*Provided information*.
--------------------

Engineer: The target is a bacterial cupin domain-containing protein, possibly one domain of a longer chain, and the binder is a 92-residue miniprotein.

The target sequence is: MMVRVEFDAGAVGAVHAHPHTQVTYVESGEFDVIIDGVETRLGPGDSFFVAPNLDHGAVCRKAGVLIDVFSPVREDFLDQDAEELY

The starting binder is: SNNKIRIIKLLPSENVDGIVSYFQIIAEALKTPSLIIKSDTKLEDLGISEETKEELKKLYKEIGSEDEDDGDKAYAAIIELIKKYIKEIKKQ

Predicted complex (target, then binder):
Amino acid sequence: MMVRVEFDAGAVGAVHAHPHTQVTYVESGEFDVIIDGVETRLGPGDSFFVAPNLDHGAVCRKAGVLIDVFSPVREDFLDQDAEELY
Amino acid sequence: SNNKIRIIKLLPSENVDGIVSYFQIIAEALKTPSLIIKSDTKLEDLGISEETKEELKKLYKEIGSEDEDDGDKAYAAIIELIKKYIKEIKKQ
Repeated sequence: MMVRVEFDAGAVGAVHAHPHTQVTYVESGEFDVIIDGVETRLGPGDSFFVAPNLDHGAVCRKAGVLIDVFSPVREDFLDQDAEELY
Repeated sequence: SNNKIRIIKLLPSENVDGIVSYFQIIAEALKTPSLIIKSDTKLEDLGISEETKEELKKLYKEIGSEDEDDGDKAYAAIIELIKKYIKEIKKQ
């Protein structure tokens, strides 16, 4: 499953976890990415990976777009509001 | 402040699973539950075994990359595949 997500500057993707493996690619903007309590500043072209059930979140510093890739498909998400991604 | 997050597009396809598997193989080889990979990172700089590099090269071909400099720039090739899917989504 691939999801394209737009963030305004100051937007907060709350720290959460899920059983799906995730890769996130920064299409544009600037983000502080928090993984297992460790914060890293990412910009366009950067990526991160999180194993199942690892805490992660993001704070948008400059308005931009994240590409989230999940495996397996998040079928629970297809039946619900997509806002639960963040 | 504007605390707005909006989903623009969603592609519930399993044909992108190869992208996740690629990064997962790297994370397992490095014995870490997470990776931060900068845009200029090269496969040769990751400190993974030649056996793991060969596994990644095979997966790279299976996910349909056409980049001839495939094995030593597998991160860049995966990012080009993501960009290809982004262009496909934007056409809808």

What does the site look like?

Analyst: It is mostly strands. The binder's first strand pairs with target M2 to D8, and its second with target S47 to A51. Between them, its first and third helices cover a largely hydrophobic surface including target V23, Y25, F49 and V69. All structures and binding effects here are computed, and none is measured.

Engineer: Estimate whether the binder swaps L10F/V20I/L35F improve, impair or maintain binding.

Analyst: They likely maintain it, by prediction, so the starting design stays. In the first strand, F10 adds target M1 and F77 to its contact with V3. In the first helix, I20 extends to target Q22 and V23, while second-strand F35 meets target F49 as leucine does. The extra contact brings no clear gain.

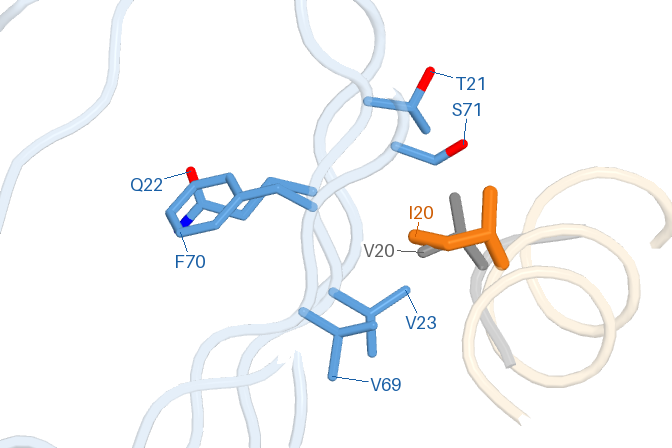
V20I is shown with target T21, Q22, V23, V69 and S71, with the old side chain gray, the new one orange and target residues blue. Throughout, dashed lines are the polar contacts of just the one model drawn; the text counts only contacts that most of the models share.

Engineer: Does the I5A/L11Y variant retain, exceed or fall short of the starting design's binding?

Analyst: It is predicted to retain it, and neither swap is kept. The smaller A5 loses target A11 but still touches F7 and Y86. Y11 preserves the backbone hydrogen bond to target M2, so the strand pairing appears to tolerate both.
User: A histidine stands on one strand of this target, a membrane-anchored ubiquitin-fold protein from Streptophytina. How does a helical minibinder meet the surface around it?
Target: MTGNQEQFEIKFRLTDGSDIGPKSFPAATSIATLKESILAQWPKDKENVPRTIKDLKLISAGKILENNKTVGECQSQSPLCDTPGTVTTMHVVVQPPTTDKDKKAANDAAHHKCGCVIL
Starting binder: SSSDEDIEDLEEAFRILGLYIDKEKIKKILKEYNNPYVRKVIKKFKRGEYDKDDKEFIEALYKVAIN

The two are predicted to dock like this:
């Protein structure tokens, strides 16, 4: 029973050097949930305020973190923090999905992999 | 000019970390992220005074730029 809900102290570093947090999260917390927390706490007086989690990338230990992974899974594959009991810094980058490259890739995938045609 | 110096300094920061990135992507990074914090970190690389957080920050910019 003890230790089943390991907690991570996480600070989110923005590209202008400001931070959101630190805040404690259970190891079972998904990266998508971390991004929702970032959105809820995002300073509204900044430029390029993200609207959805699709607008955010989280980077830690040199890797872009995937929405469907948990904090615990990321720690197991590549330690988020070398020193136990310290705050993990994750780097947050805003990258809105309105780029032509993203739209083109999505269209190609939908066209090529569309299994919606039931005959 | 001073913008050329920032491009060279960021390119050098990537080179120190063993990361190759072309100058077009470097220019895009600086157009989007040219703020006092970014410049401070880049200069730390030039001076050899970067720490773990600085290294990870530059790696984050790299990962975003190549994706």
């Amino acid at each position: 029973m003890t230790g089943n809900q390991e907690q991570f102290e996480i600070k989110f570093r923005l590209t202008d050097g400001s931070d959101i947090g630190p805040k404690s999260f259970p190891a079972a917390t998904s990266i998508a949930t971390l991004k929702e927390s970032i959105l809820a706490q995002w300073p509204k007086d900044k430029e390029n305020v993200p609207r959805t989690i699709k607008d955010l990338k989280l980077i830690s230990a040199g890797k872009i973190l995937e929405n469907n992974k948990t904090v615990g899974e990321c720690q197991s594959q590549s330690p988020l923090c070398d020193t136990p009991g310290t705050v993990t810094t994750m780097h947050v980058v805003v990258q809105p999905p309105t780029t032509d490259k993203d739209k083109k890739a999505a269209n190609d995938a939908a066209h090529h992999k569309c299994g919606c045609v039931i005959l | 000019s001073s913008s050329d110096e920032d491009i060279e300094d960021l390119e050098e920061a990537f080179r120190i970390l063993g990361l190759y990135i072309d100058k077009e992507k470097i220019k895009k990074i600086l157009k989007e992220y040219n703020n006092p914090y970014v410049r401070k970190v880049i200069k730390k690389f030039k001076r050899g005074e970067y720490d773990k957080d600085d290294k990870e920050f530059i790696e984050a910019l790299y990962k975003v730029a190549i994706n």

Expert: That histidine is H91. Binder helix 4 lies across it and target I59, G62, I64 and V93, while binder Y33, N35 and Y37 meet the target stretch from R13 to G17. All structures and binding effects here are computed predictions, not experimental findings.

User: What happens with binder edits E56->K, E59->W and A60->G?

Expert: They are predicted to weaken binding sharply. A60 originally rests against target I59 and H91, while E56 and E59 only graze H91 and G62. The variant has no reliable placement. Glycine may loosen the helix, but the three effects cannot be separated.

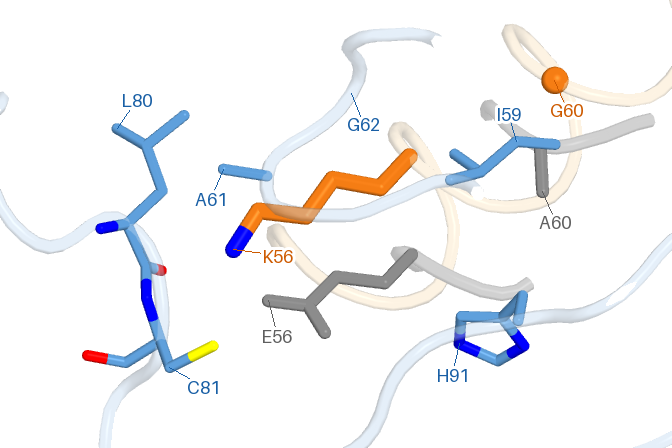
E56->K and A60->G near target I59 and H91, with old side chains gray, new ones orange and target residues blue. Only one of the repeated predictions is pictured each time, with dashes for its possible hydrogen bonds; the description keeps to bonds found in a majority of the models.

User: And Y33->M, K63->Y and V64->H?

--------------------

*Activity*. Omit the pictures and set down the records exactly.

*Output below*.
Engineer: The target is a bacterial cupin domain-containing protein, possibly one domain of a longer chain, and the binder is a 92-residue miniprotein.

The target sequence is: MMVRVEFDAGAVGAVHAHPHTQVTYVESGEFDVIIDGVETRLGPGDSFFVAPNLDHGAVCRKAGVLIDVFSPVREDFLDQDAEELY

The starting binder is: SNNKIRIIKLLPSENVDGIVSYFQIIAEALKTPSLIIKSDTKLEDLGISEETKEELKKLYKEIGSEDEDDGDKAYAAIIELIKKYIKEIKKQ

Predicted complex (target, then binder):
Amino acid sequence: MMVRVEFDAGAVGAVHAHPHTQVTYVESGEFDVIIDGVETRLGPGDSFFVAPNLDHGAVCRKAGVLIDVFSPVREDFLDQDAEELY
Amino acid sequence: SNNKIRIIKLLPSENVDGIVSYFQIIAEALKTPSLIIKSDTKLEDLGISEETKEELKKLYKEIGSEDEDDGDKAYAAIIELIKKYIKEIKKQ
Repeated sequence: MMVRVEFDAGAVGAVHAHPHTQVTYVESGEFDVIIDGVETRLGPGDSFFVAPNLDHGAVCRKAGVLIDVFSPVREDFLDQDAEELY
Repeated sequence: SNNKIRIIKLLPSENVDGIVSYFQIIAEALKTPSLIIKSDTKLEDLGISEETKEELKKLYKEIGSEDEDDGDKAYAAIIELIKKYIKEIKKQ
């Protein structure tokens, strides 16, 4: 499953976890990415990976777009509001 | 402040699973539950075994990359595949 997500500057993707493996690619903007309590500043072209059930979140510093890739498909998400991604 | 997050597009396809598997193989080889990979990172700089590099090269071909400099720039090739899917989504 691939999801394209737009963030305004100051937007907060709350720290959460899920059983799906995730890769996130920064299409544009600037983000502080928090993984297992460790914060890293990412910009366009950067990526991160999180194993199942690892805490992660993001704070948008400059308005931009994240590409989230999940495996397996998040079928629970297809039946619900997509806002639960963040 | 504007605390707005909006989903623009969603592609519930399993044909992108190869992208996740690629990064997962790297994370397992490095014995870490997470990776931060900068845009200029090269496969040769990751400190993974030649056996793991060969596994990644095979997966790279299976996910349909056409980049001839495939094995030593597998991160860049995966990012080009993501960009290809982004262009496909934007056409809808």

What does the site look like?

Analyst: It is mostly strands. The binder's first strand pairs with target M2 to D8, and its second with target S47 to A51. Between them, its first and third helices cover a largely hydrophobic surface including target V23, Y25, F49 and V69. All structures and binding effects here are computed, and none is measured.

Engineer: Estimate whether the binder swaps L10F/V20I/L35F improve, impair or maintain binding.

Analyst: They likely maintain it, by prediction, so the starting design stays. In the first strand, F10 adds target M1 and F77 to its contact with V3. In the first helix, I20 extends to target Q22 and V23, while second-strand F35 meets target F49 as leucine does. The extra contact brings no clear gain.

V20I is shown with target T21, Q22, V23, V69 and S71, with the old side chain gray, the new one orange and target residues blue. Throughout, dashed lines are the polar contacts of just the one model drawn; the text counts only contacts that most of the models share.

Engineer: Does the I5A/L11Y variant retain, exceed or fall short of the starting design's binding?

Analyst: It is predicted to retain it, and neither swap is kept. The smaller A5 loses target A11 but still touches F7 and Y86. Y11 preserves the backbone hydrogen bond to target M2, so the strand pairing appears to tolerate both.
User: A histidine stands on one strand of this target, a membrane-anchored ubiquitin-fold protein from Streptophytina. How does a helical minibinder meet the surface around it?
Target: MTGNQEQFEIKFRLTDGSDIGPKSFPAATSIATLKESILAQWPKDKENVPRTIKDLKLISAGKILENNKTVGECQSQSPLCDTPGTVTTMHVVVQPPTTDKDKKAANDAAHHKCGCVIL
Starting binder: SSSDEDIEDLEEAFRILGLYIDKEKIKKILKEYNNPYVRKVIKKFKRGEYDKDDKEFIEALYKVAIN

The two are predicted to dock like this:
């Protein structure tokens, strides 16, 4: 029973050097949930305020973190923090999905992999 | 000019970390992220005074730029 809900102290570093947090999260917390927390706490007086989690990338230990992974899974594959009991810094980058490259890739995938045609 | 110096300094920061990135992507990074914090970190690389957080920050910019 003890230790089943390991907690991570996480600070989110923005590209202008400001931070959101630190805040404690259970190891079972998904990266998508971390991004929702970032959105809820995002300073509204900044430029390029993200609207959805699709607008955010989280980077830690040199890797872009995937929405469907948990904090615990990321720690197991590549330690988020070398020193136990310290705050993990994750780097947050805003990258809105309105780029032509993203739209083109999505269209190609939908066209090529569309299994919606039931005959 | 001073913008050329920032491009060279960021390119050098990537080179120190063993990361190759072309100058077009470097220019895009600086157009989007040219703020006092970014410049401070880049200069730390030039001076050899970067720490773990600085290294990870530059790696984050790299990962975003190549994706």
């Amino acid at each position: 029973m003890t230790g089943n809900q390991e907690q991570f102290e996480i600070k989110f570093r923005l590209t202008d050097g400001s931070d959101i947090g630190p805040k404690s999260f259970p190891a079972a917390t998904s990266i998508a949930t971390l991004k929702e927390s970032i959105l809820a706490q995002w300073p509204k007086d900044k430029e390029n305020v993200p609207r959805t989690i699709k607008d955010l990338k989280l980077i830690s230990a040199g890797k872009i973190l995937e929405n469907n992974k948990t904090v615990g899974e990321c720690q197991s594959q590549s330690p988020l923090c070398d020193t136990p009991g310290t705050v993990t810094t994750m780097h947050v980058v805003v990258q809105p999905p309105t780029t032509d490259k993203d739209k083109k890739a999505a269209n190609d995938a939908a066209h090529h992999k569309c299994g919606c045609v039931i005959l | 000019s001073s913008s050329d110096e920032d491009i060279e300094d960021l390119e050098e920061a990537f080179r120190i970390l063993g990361l190759y990135i072309d100058k077009e992507k470097i220019k895009k990074i600086l157009k989007e992220y040219n703020n006092p914090y970014v410049r401070k970190v880049i200069k730390k690389f030039k001076r050899g005074e970067y720490d773990k957080d600085d290294k990870e920050f530059i790696e984050a910019l790299y990962k975003v730029a190549i994706n």

Expert: That histidine is H91. Binder helix 4 lies across it and target I59, G62, I64 and V93, while binder Y33, N35 and Y37 meet the target stretch from R13 to G17. All structures and binding effects here are computed predictions, not experimental findings.

User: What happens with binder edits E56->K, E59->W and A60->G?

Expert: They are predicted to weaken binding sharply. A60 originally rests against target I59 and H91, while E56 and E59 only graze H91 and G62. The variant has no reliable placement. Glycine may loosen the helix, but the three effects cannot be separated.

E56->K and A60->G near target I59 and H91, with old side chains gray, new ones orange and target residues blue. Only one of the repeated predictions is pictured each time, with dashes for its possible hydrogen bonds; the description keeps to bonds found in a majority of the models.

User: And Y33->M, K63->Y and V64->H?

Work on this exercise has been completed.